Null-Schulden-Budget mit Spielräumen für die Zukunft ermöglicht jetzt mehr Unterstützung für Menschen mit Beeinträchtigung

In einer von allen vier Parteien getragenen OÖVP-Initiative setzt sich der Landtag dafür ein, dass der Pflegeregress auch für Menschen mit Beeinträchtigungen abgeschafft wird.

„Die Abschaffung des Regresses für Menschen in der Altenpflege war ein wichtiger Schritt zur Entlastung von Pflegeempfängern, deren Familien und Angehörigen. Eigentum, Hab und Gut, Dinge, die sich Menschen oft ihr Leben lang aufgebaut haben, sind damit geschützt“, so OÖVP-Klubobfrau Helena Kirchmayr.

„Es entspricht unserer Auffassung von Gerechtigkeit und sozialer Verantwortung, die wir in Oberösterreich leben, dass von der Abschaffung des Regresses nicht nur Menschen in der Alterspflege, sondern auch Menschen mit Beeinträchtigung und deren Familien profitieren sollen“, sagt OÖVP-Sozialsprecher LAbg. Wolfgang Hattmannsdorfer.

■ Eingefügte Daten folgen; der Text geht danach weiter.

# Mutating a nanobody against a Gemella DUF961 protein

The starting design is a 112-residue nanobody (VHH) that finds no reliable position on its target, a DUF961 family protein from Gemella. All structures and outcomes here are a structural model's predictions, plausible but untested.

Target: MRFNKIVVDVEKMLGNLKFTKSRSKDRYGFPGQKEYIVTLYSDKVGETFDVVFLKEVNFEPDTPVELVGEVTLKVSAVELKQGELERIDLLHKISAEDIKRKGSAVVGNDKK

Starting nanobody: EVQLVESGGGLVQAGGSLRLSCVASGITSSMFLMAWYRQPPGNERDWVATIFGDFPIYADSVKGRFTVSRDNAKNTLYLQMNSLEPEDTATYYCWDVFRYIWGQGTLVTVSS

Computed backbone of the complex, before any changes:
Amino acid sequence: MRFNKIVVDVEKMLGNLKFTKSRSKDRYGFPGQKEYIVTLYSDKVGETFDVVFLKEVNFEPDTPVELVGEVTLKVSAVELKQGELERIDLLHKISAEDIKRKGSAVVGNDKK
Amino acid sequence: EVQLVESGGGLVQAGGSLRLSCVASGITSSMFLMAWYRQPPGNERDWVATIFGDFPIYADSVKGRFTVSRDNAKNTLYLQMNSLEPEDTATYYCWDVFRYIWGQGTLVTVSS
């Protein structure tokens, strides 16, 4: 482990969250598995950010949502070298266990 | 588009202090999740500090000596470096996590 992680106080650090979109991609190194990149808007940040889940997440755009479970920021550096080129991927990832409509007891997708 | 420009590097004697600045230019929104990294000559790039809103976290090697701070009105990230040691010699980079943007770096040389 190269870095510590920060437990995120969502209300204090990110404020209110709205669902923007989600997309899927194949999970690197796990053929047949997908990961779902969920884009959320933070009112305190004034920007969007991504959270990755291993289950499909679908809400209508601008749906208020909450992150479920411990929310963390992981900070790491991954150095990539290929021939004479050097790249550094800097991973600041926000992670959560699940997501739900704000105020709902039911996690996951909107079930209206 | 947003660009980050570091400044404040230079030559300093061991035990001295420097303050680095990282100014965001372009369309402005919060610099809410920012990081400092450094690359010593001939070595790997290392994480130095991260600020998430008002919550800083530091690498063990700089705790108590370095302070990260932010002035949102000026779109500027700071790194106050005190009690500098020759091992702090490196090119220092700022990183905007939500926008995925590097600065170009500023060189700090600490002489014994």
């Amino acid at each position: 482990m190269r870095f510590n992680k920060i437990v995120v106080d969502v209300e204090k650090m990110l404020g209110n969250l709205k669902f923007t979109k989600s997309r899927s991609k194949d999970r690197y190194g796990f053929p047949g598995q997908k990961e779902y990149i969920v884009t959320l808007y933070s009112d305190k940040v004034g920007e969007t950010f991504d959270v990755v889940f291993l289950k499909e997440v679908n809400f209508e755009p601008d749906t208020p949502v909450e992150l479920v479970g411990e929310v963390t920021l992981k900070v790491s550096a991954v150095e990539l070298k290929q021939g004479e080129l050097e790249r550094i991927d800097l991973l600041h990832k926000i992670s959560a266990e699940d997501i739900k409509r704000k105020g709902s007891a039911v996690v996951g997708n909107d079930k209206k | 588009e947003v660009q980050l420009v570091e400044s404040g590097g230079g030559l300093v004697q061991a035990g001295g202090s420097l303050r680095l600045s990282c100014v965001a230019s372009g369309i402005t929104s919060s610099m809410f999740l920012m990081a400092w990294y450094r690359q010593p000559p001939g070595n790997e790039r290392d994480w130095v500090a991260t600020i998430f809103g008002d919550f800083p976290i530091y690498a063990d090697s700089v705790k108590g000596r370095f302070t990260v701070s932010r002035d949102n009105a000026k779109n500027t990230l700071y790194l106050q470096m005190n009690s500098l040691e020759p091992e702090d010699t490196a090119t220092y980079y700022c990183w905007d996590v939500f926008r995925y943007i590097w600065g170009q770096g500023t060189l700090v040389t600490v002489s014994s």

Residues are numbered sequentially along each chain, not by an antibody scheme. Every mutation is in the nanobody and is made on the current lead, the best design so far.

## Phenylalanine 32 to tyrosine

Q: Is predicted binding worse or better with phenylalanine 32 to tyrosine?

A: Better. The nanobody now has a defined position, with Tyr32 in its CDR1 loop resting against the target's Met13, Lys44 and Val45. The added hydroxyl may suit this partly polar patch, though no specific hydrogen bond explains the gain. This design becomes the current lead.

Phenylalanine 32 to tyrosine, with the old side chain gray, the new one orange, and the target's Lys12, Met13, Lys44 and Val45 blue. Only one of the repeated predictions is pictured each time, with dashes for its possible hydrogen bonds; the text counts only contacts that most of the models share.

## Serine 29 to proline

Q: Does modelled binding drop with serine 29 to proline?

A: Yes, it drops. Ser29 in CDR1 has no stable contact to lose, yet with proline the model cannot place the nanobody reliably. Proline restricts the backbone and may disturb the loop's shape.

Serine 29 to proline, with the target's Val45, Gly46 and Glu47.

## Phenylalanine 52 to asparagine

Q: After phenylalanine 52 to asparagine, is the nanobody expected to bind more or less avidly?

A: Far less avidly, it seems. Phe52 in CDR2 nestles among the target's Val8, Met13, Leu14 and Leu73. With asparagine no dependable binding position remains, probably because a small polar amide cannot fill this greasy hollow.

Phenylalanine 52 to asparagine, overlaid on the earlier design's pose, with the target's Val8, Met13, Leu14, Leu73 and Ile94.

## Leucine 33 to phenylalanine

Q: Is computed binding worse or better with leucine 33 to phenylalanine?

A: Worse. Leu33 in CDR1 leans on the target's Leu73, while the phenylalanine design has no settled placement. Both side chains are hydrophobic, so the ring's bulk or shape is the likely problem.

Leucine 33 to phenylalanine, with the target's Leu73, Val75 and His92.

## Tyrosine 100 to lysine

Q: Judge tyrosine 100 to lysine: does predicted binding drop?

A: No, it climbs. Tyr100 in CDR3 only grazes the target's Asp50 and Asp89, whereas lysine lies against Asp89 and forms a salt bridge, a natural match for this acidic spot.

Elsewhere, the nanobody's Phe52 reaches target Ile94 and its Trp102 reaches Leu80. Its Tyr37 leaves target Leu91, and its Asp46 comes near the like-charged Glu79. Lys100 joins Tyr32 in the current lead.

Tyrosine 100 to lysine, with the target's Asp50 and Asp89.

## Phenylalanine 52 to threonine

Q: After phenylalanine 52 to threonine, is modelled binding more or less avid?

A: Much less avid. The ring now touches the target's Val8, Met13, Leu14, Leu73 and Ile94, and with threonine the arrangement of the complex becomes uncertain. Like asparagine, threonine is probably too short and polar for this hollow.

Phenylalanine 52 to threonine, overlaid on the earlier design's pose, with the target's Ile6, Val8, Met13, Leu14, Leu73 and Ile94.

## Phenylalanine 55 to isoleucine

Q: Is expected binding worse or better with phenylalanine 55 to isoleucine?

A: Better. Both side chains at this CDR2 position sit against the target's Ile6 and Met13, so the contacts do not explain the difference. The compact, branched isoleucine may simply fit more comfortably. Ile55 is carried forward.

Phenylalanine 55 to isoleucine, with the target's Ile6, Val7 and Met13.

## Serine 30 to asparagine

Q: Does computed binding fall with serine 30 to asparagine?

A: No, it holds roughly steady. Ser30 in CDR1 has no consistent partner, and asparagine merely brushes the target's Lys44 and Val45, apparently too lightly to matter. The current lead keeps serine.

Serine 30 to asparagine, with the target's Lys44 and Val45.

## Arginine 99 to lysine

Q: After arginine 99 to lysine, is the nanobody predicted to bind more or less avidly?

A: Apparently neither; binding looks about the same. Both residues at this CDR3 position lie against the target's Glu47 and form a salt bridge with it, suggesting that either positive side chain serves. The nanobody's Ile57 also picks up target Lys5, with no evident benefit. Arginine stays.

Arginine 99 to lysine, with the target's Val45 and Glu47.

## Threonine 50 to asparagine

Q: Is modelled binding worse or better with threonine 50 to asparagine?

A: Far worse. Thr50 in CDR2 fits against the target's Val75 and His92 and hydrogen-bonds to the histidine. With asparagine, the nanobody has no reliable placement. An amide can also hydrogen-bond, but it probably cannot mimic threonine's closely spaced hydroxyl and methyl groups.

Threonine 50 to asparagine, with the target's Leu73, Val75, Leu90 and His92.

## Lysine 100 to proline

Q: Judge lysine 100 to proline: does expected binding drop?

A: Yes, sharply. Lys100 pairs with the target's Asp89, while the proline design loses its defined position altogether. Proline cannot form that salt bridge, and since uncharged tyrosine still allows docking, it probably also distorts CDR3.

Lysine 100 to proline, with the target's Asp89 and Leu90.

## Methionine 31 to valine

OÖ als sozialer Vorreiter: Regress bei mobilen Leistungen soll fallen

Im Sinne dieser sozialen Verantwortung geht Oberösterreich noch einen Schritt weiter: wir wollen auch den Regress im nicht-stationären Behindertenbereich abschaffen — sprich bei mobilen Diensten oder Assistenzleistungen, um damit Menschen mit Beeinträchtigung und deren Familien zu unterstützen.

„Gerade, wenn wir als Land den Weg der finanziellen Stabilisierung einschlagen, dürfen und werden wir nie auf die Schwächsten in unserer Gesellschaft vergessen. OÖ ist damit sozialer Vorreiter“, ergänzt Hattmannsdorfer.

Rasch Finanzierungsklarheit schaffen

Bis auf die freiwillige Leistung des Landes im Bereich der nichtstationären Behindertenhilfe sind alle Mehrkosten vom Bund zu tragen. Durch die Abschaffung des Regresses fallen im stationären Pflegebereich mehr als 70 Mio. Euro an; im Bereich der stationären Behindertenhilfe mehr als vier Millionen Euro. „Kosten, auf denen unsere Gemeinden, Städte und das Land nicht sitzen bleiben dürfen“, stellt Hattmannsdorfer klar.